_TASK DETAILS:_ Please copy each line below that contains the word "reference".

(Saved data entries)

──────

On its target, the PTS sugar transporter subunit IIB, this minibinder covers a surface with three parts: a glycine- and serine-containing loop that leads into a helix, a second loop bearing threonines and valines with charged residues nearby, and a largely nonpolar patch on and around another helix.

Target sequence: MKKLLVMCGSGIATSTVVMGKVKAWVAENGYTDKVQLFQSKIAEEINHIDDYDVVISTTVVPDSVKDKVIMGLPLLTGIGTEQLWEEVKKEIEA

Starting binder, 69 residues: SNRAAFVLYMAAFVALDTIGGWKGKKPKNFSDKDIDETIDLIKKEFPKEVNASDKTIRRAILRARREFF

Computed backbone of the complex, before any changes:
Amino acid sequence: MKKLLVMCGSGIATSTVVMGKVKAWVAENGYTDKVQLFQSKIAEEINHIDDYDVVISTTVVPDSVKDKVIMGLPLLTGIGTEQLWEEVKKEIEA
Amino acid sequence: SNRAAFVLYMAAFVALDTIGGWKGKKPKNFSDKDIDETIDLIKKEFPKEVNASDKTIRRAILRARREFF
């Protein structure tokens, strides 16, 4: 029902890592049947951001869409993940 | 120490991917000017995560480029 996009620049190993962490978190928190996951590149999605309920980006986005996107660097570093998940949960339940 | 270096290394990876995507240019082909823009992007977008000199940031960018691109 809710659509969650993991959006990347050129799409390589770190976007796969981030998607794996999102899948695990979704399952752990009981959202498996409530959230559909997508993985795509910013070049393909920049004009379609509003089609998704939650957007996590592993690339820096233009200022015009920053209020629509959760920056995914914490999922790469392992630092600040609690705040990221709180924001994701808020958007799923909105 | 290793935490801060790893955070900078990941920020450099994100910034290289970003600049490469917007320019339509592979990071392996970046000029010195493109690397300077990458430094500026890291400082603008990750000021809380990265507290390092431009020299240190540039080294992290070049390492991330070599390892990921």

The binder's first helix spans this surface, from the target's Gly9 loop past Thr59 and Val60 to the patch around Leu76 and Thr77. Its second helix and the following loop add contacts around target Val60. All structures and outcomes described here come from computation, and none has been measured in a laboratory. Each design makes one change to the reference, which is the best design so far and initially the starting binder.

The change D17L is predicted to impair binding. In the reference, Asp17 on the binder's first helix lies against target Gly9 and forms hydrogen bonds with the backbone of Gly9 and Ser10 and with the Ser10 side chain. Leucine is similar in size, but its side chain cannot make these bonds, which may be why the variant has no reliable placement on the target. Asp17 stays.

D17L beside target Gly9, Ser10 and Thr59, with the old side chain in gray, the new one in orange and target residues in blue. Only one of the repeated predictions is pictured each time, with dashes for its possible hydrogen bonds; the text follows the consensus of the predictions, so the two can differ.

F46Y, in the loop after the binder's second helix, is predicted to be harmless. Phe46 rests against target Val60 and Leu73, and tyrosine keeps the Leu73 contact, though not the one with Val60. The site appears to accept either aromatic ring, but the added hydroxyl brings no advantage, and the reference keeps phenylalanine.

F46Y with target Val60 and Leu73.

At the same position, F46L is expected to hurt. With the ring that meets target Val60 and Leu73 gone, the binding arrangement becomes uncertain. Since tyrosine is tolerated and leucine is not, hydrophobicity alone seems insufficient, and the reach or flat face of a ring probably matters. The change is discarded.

──────

_COMPLETED TASK:_
The binder's first helix spans this surface, from the target's Gly9 loop past Thr59 and Val60 to the patch around Leu76 and Thr77. Its second helix and the following loop add contacts around target Val60. All structures and outcomes described here come from computation, and none has been measured in a laboratory. Each design makes one change to the reference, which is the best design so far and initially the starting binder.
The change D17L is predicted to impair binding. In the reference, Asp17 on the binder's first helix lies against target Gly9 and forms hydrogen bonds with the backbone of Gly9 and Ser10 and with the Ser10 side chain. Leucine is similar in size, but its side chain cannot make these bonds, which may be why the variant has no reliable placement on the target. Asp17 stays.
F46Y, in the loop after the binder's second helix, is predicted to be harmless. Phe46 rests against target Val60 and Leu73, and tyrosine keeps the Leu73 contact, though not the one with Val60. The site appears to accept either aromatic ring, but the added hydroxyl brings no advantage, and the reference keeps phenylalanine.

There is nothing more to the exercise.